Here the objection, obviously, is theological. It has nothing to do with science. The idea is that God simply wouldn’t do such a thing; this sort of action is inconsistent with his unfathomable augustness and unsurpassable greatness. Intervening, so the claim goes, would make God fall into inconsistency—not the sort of inconsistency involved in asserting inconsistent propositions, but the kind involved in, for example, sometimes treating one of your spouse’s peccadilloes with patience and good humor and other times under relevantly similar circumstances responding with tight-lipped annoyance. The problem, here, would be something like caprice or arbitrariness; there is something arbitrary and whimsical in “dealing in two different manners” with the cosmic process.

But is this really true? There would be arbitrariness and inconsistency only if God had no special reason for acting contrary to the usual regularities; but of course he might very well have such reasons. This is obvious for the case of raising Jesus from the dead: God intends to mark the special status accruing to Jesus by this mighty act of raising him from the dead.

Why should any of this be in any way incompatible with his unsurpassable greatness?
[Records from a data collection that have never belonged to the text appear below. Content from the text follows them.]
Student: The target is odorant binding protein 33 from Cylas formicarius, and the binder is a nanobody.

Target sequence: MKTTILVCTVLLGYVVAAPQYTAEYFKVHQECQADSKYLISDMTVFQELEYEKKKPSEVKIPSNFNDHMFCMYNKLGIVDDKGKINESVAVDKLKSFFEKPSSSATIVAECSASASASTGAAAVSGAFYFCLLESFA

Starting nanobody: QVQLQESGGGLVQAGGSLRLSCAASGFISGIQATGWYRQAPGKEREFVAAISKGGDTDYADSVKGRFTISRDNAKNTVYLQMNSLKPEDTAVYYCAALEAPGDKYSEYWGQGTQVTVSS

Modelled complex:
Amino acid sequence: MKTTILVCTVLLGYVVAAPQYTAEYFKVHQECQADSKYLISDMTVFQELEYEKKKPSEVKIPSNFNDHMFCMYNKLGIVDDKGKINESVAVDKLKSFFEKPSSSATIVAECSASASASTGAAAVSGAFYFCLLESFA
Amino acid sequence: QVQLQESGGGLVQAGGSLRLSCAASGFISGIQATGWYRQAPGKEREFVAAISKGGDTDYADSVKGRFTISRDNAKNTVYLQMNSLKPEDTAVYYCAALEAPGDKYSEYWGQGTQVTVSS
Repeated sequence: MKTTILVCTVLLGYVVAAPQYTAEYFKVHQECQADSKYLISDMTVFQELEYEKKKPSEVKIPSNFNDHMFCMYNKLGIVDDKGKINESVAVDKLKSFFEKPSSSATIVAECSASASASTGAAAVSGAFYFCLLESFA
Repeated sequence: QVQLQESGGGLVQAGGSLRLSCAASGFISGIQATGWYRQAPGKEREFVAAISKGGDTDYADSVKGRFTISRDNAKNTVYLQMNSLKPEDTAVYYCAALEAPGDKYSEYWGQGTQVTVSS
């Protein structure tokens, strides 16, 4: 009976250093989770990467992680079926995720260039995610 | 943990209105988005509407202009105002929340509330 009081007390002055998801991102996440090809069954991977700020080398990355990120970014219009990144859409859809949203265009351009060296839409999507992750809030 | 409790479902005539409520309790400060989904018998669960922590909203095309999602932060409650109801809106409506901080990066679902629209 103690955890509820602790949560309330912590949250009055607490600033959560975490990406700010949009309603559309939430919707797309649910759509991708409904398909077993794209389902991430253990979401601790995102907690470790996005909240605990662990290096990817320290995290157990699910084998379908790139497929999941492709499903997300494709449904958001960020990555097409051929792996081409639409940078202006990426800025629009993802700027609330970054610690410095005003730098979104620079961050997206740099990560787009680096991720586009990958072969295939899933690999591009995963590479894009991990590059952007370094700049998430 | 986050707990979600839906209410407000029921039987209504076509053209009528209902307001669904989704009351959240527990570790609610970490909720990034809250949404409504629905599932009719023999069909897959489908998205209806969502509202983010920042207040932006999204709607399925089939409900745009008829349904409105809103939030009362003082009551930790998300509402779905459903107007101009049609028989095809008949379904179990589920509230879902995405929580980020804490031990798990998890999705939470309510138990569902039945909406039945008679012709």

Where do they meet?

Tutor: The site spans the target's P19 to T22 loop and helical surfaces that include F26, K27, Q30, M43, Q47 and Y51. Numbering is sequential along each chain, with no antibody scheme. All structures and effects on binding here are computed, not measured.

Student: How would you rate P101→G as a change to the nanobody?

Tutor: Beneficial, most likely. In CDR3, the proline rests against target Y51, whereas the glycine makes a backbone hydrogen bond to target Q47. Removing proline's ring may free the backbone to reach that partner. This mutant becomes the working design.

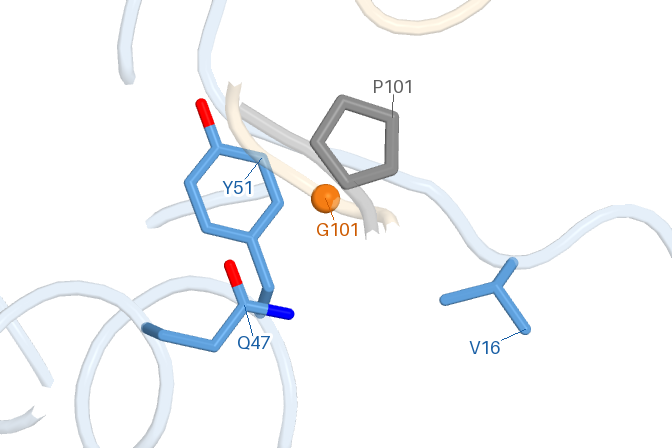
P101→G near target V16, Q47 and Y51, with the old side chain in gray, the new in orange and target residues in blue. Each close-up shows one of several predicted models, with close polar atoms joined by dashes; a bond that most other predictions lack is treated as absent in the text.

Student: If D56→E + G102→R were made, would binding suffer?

Well, many seem to think of God as like a classical artist, one who prizes economy, restraint, discipline. Perhaps; but also, perhaps God is more like a romantic artist; perhaps he revels in glorious variety, riotous creativity, overflowing fecundity, uproarious activity. Perhaps he is also very much a hands-on God, constantly active in history, leading, guiding, persuading and redeeming his people. None of this so much as begins to compromise his greatness and majesty, his august and unsurpassable character.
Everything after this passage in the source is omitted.